Atlassian together is an offering targeted our largest customers to allow them to purchase all of our work management applications together that work with each other and all the third-party applications generally used — focused on customers who are increasing their spend significantly in terms of the number of users. So when you’re rolling out Atlassian’s Work Management applications from maybe 2,000 employees to 10,000 employees, it’s an incredible way to do that because you don’t have to manage individual applications and usage across your employee base.

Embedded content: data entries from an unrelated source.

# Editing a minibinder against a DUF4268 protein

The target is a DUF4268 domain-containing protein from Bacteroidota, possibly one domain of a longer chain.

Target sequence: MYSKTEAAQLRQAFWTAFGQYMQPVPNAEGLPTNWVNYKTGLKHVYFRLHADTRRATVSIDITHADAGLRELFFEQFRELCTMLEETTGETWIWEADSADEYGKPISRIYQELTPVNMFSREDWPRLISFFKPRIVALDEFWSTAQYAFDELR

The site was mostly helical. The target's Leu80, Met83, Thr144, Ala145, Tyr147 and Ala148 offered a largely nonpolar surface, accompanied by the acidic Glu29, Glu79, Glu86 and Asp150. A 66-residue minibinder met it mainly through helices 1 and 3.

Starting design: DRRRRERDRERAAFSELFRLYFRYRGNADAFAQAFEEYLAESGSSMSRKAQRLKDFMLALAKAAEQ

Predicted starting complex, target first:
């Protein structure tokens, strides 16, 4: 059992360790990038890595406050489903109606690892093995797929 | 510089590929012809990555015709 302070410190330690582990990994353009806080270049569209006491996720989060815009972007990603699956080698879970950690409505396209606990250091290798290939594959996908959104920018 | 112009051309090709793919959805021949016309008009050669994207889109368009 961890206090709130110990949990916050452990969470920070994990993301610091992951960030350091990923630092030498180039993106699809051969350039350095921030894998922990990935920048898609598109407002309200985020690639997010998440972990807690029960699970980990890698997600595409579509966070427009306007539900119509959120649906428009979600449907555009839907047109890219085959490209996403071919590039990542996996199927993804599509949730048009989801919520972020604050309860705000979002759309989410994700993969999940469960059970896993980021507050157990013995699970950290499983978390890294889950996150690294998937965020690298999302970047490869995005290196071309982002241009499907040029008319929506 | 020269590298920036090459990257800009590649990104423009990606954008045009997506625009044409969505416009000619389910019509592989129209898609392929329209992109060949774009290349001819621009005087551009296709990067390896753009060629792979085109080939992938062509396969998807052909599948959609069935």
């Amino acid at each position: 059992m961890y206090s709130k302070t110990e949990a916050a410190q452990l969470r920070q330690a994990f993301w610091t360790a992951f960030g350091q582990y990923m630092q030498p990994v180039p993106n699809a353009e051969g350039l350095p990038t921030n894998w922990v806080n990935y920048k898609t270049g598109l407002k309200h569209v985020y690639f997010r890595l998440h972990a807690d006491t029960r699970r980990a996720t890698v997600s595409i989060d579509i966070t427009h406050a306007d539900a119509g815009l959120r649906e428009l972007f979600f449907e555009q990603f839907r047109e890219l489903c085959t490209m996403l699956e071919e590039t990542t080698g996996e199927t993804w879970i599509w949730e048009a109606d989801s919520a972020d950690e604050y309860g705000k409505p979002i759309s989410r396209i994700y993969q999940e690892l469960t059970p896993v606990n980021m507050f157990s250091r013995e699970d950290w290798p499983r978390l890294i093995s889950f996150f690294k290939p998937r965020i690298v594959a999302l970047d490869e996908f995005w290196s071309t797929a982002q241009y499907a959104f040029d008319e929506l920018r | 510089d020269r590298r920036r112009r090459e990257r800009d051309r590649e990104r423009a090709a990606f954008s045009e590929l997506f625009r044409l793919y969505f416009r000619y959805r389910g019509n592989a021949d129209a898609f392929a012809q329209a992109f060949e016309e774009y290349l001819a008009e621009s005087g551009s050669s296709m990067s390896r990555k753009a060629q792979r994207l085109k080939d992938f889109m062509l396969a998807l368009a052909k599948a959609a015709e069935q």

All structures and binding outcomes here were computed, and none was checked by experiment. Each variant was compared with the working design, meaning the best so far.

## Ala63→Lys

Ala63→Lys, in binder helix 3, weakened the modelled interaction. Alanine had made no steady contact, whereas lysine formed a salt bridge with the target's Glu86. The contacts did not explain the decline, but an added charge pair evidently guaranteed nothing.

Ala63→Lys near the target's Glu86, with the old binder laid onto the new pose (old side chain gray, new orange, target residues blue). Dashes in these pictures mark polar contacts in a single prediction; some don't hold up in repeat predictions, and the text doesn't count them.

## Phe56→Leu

It’s very early days. Obviously, as you mentioned, for customers coming from server or data center, they only really have access to Confluence on the server data center realm. So Atlassian together includes Atlassian Access, Trello, Jira Work Management, Confluence and Atlas, which is our new offering. So those five products come in the Atlassian together package. If you’re coming from on-premise and moving to the cloud, you only have Confluence. So we do hope it is a compelling offering for customers who are migrating in that space.

Far too early to see any actual results of that yet. Again, it was only announced a month ago. Initial customer feedback, I will say, is very positive. People understand the offering, especially for those larger customers that are moving significantly up in terms of their employee access to our Work Management applications and the ability for them all to collaborate with each other. But we’ll have more updates for you as that rolls out.

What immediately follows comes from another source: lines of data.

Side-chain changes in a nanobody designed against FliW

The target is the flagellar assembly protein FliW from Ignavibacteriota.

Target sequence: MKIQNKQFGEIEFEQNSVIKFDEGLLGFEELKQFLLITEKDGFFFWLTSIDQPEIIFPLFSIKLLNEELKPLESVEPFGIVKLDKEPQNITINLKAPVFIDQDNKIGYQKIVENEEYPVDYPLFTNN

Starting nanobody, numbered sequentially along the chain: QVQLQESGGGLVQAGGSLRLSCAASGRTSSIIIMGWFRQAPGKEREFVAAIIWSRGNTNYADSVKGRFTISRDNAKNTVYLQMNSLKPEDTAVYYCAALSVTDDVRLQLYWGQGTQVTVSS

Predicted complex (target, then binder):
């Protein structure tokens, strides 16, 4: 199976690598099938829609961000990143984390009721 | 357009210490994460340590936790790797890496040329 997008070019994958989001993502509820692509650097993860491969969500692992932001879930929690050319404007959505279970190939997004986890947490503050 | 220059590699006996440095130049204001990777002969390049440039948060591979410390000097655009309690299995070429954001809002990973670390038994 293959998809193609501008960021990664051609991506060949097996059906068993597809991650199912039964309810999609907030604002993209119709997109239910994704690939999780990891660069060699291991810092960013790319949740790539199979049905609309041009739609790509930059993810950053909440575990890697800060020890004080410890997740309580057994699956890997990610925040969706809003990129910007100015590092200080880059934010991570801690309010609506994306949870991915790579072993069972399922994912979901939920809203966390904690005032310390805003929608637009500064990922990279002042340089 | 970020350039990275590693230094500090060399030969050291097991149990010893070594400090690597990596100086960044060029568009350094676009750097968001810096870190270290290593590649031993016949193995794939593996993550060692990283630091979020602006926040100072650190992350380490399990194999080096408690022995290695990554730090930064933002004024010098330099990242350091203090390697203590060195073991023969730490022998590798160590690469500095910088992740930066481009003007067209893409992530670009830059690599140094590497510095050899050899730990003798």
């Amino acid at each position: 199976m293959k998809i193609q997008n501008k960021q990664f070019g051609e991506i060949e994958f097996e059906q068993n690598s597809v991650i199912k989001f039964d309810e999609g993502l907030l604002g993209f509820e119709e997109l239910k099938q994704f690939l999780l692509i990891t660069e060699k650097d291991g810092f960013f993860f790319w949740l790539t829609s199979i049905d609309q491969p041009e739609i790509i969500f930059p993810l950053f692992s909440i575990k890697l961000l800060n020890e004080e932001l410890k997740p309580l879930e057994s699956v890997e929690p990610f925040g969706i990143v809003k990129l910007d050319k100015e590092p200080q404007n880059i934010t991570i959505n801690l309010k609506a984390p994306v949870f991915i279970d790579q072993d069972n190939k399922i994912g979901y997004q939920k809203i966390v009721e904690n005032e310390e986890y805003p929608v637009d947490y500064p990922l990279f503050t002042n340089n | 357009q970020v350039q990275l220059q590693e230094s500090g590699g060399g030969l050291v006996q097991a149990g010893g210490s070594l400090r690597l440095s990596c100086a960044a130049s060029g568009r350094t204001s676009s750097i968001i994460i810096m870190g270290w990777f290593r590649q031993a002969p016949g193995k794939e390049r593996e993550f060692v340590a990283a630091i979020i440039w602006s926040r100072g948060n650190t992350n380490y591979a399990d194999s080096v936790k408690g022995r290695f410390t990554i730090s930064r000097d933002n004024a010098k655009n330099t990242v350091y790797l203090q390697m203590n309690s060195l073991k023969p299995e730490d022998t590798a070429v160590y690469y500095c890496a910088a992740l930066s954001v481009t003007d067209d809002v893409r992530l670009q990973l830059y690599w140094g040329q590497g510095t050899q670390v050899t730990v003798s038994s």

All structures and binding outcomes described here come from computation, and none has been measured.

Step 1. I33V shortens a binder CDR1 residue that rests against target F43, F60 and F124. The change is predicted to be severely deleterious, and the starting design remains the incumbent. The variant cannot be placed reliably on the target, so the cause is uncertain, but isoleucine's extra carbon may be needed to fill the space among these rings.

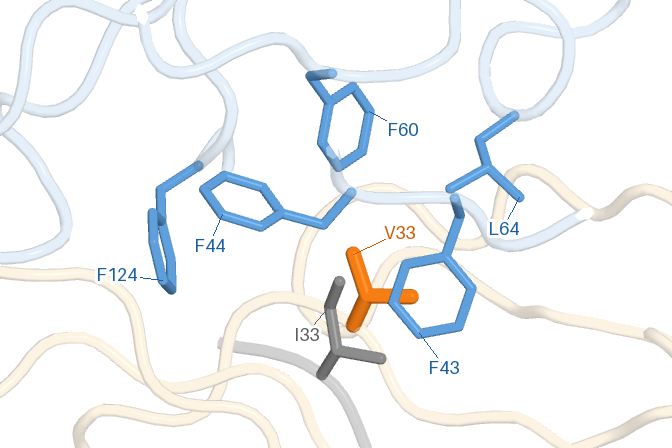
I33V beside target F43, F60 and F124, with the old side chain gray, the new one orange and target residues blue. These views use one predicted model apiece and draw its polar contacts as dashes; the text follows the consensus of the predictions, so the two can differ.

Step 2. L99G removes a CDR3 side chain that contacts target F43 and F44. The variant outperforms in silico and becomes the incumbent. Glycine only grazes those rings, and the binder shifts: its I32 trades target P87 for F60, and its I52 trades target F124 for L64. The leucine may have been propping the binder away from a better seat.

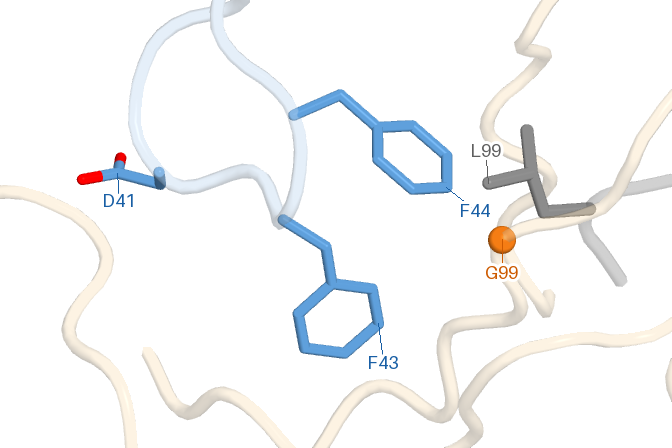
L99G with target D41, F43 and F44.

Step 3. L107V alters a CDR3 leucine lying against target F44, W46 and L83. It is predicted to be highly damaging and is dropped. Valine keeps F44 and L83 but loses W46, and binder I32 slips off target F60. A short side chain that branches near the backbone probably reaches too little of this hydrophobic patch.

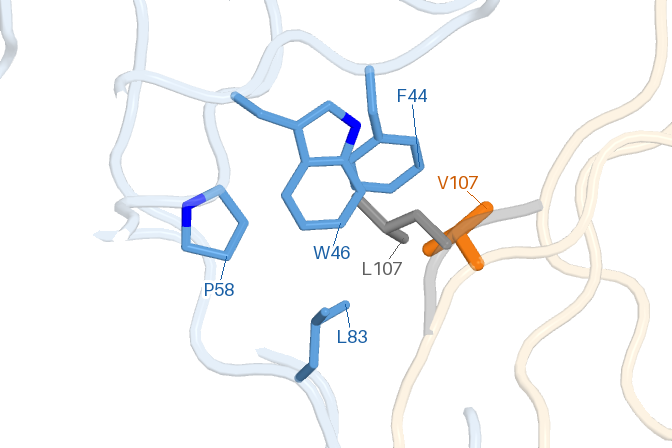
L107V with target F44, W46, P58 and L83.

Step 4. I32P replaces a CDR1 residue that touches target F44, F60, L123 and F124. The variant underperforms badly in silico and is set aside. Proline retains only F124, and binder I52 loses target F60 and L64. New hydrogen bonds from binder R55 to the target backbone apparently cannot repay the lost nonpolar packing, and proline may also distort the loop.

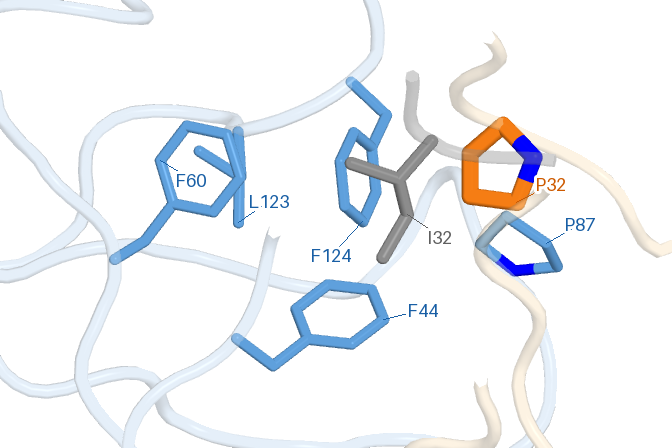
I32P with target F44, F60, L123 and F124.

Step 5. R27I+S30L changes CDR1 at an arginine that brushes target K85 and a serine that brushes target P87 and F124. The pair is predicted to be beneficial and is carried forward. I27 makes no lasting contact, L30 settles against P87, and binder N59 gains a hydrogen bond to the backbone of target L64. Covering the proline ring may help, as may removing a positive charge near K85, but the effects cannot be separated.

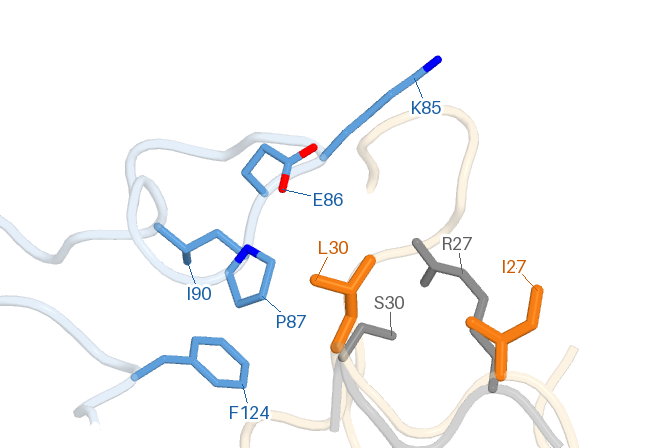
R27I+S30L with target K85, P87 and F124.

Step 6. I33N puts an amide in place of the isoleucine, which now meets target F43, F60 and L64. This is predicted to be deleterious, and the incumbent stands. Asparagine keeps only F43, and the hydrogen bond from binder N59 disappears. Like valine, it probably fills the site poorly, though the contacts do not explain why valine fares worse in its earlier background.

Frederick Christian Havemeyer — Macquarie Research — Analyst

Thank you.

Operator

Thank you. And that concludes our question-and-answer session. I will now turn the call over to Mike for closing remarks.

Michael Cannon-Brookes — Co-Founder, Co-Chief Executive Officer & Director

Just wanted to say thank you all for the detailed questions and for reading our shareholder letter and for attending today. Thank you to all the Atlassian employees for another kick-ass [Phonetic] quarter. And I hope you have a great weekend, wherever you are in the world, and we’ll talk to you next quarter.